* REQUIRED ACTION *
From the listing below, extract each line containing the string "MNVYDEMNNLCKAIKESHEYKVLVEAKGKLATDSSAESMVKDFLKQKQELEIAQYQGQKPDDAKVKKMQDLYNVLQLNPVAGEYIQAYIRFQMMFGDLSKTLSDTLKEVMD".

★ ★ ★

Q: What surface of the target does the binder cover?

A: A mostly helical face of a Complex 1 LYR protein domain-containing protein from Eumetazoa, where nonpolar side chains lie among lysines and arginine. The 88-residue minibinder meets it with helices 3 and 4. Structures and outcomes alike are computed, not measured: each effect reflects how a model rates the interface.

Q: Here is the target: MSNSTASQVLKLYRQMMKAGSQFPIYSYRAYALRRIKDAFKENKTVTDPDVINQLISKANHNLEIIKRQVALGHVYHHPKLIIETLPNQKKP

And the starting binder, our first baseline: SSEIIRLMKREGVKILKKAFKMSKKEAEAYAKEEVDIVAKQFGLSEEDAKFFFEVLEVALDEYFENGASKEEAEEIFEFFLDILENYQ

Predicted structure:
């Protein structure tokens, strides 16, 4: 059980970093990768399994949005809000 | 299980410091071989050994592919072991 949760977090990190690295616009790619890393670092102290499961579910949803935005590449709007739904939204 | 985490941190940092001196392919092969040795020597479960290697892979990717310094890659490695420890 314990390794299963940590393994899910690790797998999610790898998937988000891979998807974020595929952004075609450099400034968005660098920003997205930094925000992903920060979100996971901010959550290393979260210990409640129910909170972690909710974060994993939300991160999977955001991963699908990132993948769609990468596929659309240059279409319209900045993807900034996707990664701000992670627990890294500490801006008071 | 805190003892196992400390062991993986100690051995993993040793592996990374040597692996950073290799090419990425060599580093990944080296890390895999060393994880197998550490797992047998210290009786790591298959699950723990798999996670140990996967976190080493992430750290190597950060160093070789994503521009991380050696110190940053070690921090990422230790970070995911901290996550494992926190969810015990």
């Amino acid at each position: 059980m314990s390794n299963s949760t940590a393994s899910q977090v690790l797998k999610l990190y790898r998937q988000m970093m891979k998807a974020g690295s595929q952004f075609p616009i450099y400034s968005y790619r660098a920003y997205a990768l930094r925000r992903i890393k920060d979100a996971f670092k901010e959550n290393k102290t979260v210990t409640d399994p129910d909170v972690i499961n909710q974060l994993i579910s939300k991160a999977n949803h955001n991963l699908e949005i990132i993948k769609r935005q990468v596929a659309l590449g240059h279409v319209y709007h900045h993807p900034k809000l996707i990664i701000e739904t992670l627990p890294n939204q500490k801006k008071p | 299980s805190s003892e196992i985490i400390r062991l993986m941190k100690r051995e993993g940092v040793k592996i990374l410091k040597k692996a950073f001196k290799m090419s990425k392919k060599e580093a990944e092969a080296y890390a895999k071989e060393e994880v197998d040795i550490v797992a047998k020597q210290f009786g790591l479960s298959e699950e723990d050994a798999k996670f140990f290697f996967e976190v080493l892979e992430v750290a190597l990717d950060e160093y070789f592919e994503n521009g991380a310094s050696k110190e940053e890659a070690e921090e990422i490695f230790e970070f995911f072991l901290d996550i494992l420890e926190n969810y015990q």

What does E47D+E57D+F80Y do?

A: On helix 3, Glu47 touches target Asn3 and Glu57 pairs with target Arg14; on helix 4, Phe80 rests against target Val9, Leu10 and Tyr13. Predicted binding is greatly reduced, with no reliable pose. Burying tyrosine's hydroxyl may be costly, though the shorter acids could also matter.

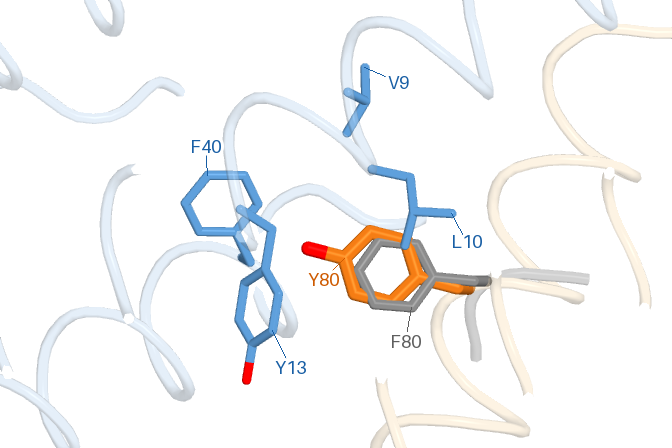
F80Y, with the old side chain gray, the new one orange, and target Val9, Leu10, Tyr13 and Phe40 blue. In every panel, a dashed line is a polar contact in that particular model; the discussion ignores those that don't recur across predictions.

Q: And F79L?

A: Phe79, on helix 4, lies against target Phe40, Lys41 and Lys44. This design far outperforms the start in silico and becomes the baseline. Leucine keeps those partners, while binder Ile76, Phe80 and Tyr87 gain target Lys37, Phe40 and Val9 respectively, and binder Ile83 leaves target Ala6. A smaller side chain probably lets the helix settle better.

★ ★ ★

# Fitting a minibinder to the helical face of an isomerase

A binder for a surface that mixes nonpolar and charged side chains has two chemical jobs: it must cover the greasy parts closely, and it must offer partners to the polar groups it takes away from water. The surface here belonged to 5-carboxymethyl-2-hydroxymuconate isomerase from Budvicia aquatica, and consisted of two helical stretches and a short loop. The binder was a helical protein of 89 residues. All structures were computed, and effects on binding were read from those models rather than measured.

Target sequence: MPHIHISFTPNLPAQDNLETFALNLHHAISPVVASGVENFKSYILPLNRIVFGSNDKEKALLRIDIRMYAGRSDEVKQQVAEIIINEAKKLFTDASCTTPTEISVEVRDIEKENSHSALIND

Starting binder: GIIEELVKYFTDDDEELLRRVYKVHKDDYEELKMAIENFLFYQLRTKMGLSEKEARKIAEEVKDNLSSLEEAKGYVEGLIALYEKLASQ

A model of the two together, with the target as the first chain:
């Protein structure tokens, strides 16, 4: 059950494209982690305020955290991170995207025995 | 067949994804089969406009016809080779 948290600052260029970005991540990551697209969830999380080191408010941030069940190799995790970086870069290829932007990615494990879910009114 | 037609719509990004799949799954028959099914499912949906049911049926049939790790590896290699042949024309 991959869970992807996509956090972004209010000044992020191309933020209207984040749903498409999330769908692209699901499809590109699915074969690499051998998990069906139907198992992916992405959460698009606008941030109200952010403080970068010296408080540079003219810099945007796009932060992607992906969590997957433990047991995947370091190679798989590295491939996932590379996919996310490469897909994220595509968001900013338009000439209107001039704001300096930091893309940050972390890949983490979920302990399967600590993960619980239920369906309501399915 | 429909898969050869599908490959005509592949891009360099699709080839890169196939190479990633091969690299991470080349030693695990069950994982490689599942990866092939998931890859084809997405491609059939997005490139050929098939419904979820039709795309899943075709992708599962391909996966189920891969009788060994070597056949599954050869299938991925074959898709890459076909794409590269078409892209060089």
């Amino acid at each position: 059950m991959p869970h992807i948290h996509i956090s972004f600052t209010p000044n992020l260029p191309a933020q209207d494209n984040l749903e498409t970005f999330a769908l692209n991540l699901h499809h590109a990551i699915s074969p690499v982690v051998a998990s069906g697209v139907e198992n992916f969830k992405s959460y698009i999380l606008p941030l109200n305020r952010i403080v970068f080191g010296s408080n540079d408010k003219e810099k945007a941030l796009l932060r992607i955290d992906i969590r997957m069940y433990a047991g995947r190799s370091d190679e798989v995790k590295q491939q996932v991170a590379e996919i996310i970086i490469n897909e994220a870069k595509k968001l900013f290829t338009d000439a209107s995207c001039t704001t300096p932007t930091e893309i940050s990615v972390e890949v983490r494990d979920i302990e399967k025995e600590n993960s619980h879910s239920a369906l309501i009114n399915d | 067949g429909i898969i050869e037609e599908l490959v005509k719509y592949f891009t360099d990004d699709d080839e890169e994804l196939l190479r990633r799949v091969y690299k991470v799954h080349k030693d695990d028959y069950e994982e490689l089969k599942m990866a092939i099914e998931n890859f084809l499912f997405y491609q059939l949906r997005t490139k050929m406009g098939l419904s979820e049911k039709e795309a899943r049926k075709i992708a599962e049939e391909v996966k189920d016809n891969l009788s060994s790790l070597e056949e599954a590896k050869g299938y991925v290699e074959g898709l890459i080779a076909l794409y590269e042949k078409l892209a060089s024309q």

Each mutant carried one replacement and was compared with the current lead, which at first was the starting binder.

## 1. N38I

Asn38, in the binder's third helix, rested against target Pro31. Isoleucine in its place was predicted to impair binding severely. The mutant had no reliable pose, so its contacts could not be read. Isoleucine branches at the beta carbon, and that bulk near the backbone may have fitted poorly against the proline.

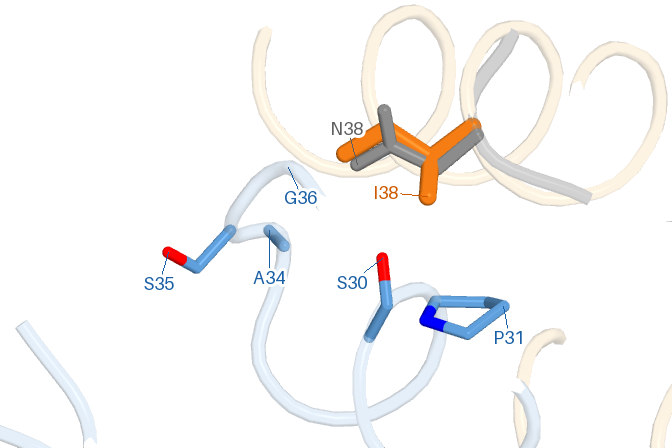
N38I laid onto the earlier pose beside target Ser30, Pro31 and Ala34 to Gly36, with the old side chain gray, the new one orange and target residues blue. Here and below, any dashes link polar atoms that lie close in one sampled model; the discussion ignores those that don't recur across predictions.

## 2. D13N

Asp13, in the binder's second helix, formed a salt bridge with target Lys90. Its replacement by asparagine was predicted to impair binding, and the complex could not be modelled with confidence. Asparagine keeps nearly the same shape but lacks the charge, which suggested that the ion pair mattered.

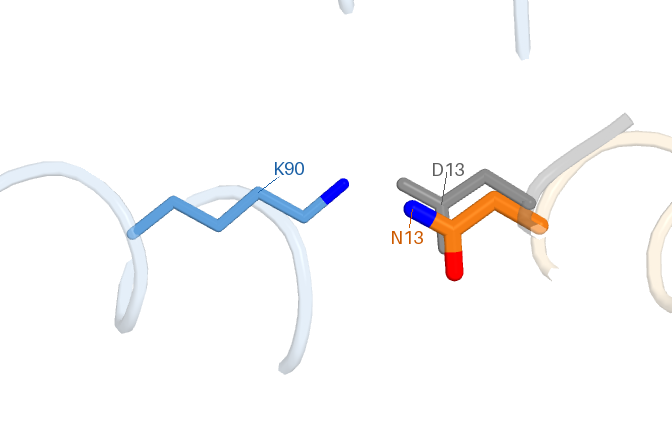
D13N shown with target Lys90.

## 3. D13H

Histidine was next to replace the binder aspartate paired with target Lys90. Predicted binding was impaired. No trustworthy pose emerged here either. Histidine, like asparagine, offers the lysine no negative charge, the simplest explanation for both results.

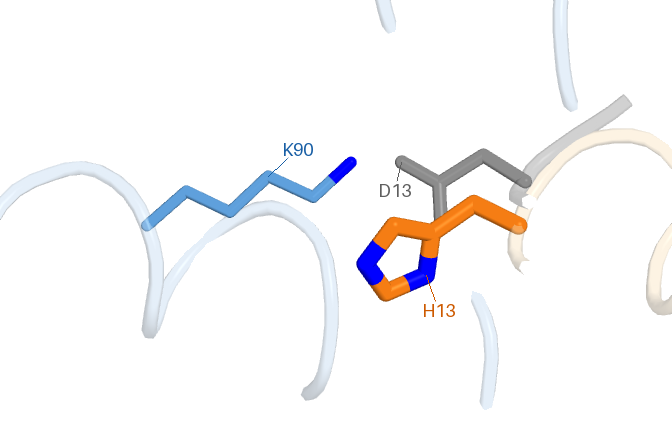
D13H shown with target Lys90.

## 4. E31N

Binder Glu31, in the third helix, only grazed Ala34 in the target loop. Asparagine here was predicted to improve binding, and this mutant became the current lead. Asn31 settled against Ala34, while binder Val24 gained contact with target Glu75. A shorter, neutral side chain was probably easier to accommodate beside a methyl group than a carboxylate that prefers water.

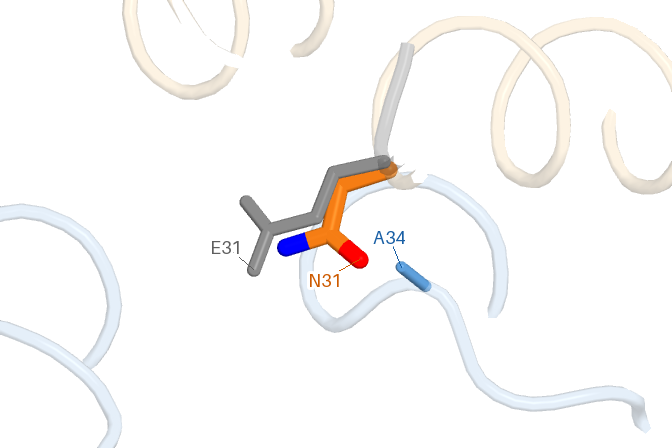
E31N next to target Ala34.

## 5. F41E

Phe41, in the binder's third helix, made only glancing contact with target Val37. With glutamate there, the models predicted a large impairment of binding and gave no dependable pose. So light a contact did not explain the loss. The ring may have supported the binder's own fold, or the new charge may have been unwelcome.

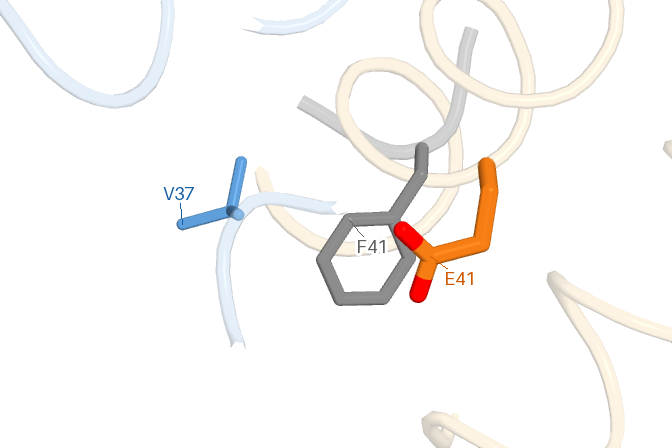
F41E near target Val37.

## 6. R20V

★ ★ ★

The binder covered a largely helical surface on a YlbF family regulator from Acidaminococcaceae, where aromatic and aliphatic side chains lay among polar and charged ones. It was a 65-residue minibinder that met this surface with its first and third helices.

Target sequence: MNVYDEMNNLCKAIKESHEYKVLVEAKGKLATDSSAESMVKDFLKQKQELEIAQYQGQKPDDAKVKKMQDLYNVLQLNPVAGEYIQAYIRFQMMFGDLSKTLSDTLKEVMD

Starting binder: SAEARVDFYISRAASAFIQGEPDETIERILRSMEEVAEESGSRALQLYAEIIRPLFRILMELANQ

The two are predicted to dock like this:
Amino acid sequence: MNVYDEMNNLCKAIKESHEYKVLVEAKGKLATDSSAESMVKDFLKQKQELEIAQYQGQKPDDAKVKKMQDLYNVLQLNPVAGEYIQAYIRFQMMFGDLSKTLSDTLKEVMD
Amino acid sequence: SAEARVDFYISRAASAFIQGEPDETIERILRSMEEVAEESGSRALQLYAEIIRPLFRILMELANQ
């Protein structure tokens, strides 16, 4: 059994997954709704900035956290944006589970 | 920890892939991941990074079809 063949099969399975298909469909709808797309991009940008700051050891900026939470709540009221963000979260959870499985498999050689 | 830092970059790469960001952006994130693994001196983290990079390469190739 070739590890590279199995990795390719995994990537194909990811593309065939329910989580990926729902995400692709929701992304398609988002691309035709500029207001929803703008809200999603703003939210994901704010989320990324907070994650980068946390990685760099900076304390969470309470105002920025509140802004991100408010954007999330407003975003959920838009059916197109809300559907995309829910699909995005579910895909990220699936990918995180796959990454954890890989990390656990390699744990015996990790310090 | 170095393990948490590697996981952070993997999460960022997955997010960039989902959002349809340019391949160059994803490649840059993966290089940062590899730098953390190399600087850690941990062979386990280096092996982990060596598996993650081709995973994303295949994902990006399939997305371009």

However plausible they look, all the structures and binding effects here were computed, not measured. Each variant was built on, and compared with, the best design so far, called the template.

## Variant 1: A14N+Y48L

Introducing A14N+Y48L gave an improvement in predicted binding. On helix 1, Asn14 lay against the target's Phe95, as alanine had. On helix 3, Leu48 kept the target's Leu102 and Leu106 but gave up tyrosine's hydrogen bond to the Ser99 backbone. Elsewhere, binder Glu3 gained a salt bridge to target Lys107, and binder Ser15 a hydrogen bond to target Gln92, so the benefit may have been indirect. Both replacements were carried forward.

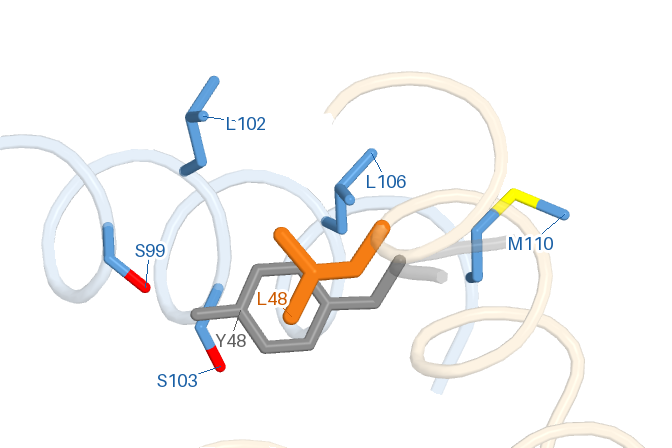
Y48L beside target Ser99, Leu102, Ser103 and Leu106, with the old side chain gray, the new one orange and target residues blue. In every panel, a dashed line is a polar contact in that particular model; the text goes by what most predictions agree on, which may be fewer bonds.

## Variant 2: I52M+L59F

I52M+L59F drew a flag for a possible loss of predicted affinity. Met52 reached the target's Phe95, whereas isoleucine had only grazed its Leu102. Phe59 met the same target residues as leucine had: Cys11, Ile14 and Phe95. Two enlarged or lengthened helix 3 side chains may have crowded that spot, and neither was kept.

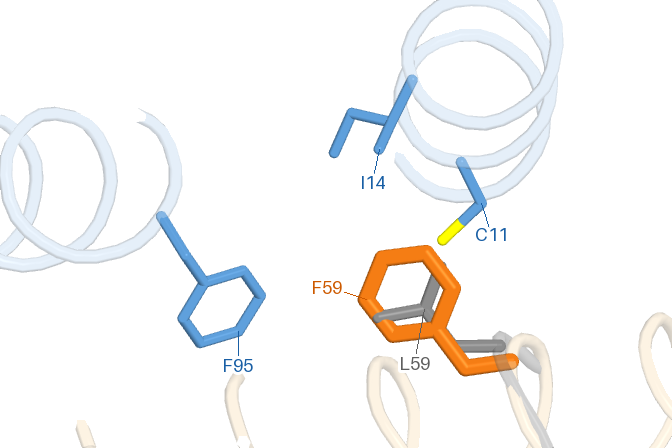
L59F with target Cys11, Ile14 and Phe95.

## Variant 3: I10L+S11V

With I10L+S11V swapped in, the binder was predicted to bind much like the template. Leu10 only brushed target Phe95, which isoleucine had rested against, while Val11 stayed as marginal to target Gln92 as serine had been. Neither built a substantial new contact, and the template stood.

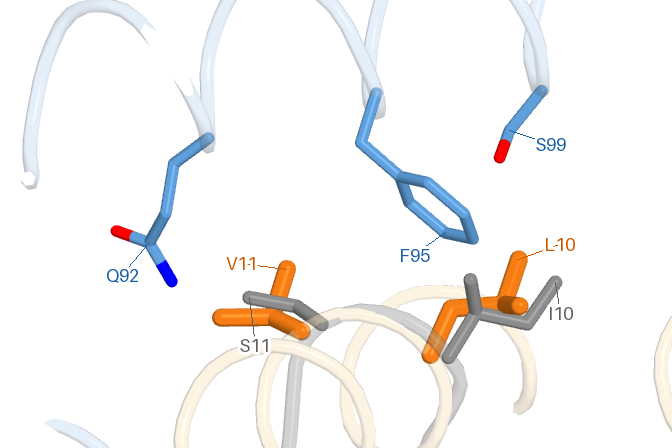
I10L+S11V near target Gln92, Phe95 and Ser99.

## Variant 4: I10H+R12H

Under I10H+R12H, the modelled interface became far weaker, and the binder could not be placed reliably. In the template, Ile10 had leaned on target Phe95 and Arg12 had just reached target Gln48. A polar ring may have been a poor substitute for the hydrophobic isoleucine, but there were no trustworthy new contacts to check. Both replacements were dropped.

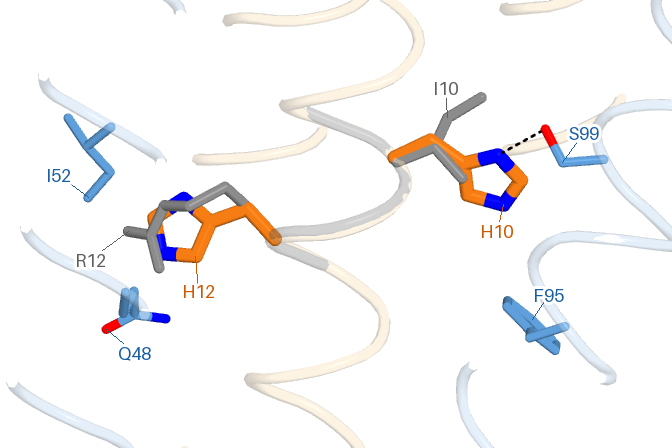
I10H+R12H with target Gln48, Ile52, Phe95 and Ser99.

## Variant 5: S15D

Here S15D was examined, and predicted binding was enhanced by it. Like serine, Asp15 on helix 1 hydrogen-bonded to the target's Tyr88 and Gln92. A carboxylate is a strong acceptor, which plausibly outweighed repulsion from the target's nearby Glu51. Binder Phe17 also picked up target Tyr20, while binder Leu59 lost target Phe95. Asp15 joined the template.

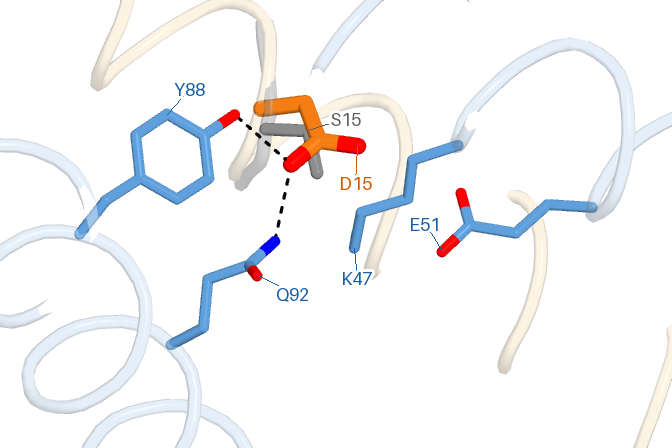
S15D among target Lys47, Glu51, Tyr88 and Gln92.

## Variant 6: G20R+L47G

★ ★ ★

* RESULT BELOW *
Target sequence: MNVYDEMNNLCKAIKESHEYKVLVEAKGKLATDSSAESMVKDFLKQKQELEIAQYQGQKPDDAKVKKMQDLYNVLQLNPVAGEYIQAYIRFQMMFGDLSKTLSDTLKEVMD
Amino acid sequence: MNVYDEMNNLCKAIKESHEYKVLVEAKGKLATDSSAESMVKDFLKQKQELEIAQYQGQKPDDAKVKKMQDLYNVLQLNPVAGEYIQAYIRFQMMFGDLSKTLSDTLKEVMD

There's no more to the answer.